Marriott International plans to more aggressively weed out "low-rated"
corporate accounts amid high occupancies and improving corporate group demand,
executives said on Thursday during the company's third-quarter earnings call.
President and CEO Arne Sorenson noted that third-quarter
occupancies in North America were "nearly at record levels" and "well
ahead of industry averages" and that the company during the quarter was
able to replace some lower-yielding business, such as government travel, with
travelers paying higher rates. As the company negotiates corporate accounts for
2014, it plans to continue that strategy.
"We're looking at how we can shift more and more of
that transient business towards higher-rated segments in the hotels,"
Sorenson said. "We'll continue to see that our special corporate accounts
shrink in terms of volume contribution to the U.S. hotels as we try to yield
out some of the weaker accounts and push them more toward rack-rated business."
Occupancy at the company's upper upscale and luxury
properties in North America increased by 0.8 percentage points to 73.3 percent
and was above 70 percent at all Marriott brands in those tiers. Occupancy at
Marriott's Autograph Collection hotels increased by 2.3 percentage points to
77.8 percent, the highest increase at any Marriott brand.
Average daily rate at Marriott's upper upscale and luxury
properties in North America increased by 4.5 percent year over year to $167.17.
Ritz-Carlton ADR increased by 7.4 percent to $308.96.

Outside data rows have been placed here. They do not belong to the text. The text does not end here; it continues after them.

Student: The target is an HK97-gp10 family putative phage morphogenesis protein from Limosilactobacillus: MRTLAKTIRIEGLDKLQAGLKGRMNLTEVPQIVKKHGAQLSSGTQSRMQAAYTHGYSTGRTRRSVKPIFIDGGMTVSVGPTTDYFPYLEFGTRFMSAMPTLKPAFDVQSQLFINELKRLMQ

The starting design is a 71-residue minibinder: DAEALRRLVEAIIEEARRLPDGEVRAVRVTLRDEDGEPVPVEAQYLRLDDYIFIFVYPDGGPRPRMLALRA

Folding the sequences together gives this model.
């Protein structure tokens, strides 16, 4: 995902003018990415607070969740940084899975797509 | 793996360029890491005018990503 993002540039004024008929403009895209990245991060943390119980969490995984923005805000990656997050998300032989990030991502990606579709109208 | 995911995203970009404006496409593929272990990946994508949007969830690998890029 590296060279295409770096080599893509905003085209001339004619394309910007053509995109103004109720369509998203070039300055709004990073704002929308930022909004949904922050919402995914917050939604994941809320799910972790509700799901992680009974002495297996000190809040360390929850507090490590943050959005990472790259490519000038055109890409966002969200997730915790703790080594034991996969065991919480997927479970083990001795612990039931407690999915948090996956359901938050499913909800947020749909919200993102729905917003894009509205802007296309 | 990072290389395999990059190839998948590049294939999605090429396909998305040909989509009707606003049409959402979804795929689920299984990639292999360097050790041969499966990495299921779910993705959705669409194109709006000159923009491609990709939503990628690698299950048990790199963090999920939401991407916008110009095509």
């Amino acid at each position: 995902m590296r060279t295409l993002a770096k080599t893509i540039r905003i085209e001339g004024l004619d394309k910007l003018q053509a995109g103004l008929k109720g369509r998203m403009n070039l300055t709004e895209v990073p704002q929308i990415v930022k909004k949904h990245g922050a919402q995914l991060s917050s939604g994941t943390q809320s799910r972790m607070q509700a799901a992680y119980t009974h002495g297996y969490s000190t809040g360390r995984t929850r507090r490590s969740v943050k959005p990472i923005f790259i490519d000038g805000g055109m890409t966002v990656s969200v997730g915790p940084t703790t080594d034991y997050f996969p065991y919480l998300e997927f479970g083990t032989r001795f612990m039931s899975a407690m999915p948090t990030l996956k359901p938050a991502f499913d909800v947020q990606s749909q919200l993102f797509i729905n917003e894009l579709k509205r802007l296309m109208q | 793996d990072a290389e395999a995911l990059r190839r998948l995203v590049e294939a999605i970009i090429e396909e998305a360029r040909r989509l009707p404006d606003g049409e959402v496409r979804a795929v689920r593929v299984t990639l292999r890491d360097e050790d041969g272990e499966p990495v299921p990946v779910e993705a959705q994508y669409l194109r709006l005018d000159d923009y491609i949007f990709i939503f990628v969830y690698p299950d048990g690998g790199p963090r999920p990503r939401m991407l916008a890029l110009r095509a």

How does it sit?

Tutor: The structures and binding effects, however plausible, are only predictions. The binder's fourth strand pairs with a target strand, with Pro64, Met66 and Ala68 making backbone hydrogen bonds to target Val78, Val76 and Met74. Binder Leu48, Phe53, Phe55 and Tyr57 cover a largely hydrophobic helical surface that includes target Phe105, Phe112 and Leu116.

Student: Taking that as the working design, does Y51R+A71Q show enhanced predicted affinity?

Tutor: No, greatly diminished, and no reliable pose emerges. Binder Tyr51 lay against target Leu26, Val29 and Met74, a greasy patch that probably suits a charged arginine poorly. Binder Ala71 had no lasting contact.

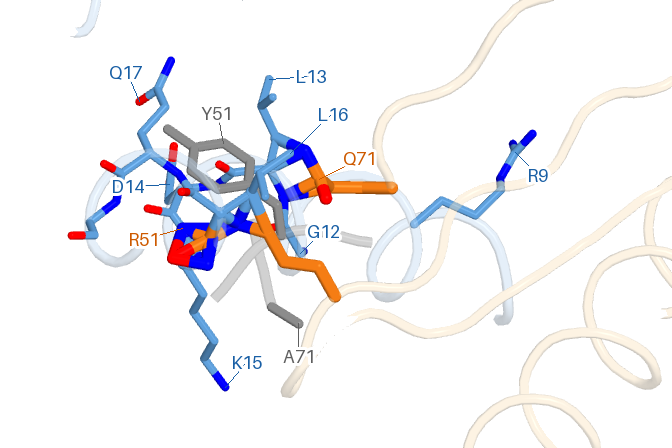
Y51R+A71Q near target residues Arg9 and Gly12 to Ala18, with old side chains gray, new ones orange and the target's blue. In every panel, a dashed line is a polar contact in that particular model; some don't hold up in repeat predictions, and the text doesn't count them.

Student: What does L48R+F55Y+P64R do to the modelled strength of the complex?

Occupancy and rate growth during the quarter was
particularly strong in San Francisco, Houston, Miami and Atlanta, CFO Carl
Berquist said.
In line with what Hyatt Hotels Corp. reported on Wednesday,
Marriott executives noted its outlook on group travel has improved. The group
booking pace at Marriott hotels picked up during the quarter, and the number of
such bookings made in the third quarter for 2014 was 14 percent higher than the
previous year, Sorenson said.
"We're seeing more corporate business, such as
training, meetings and new product launches," he said. "Sixty percent
of our 2014 group business is already on the books."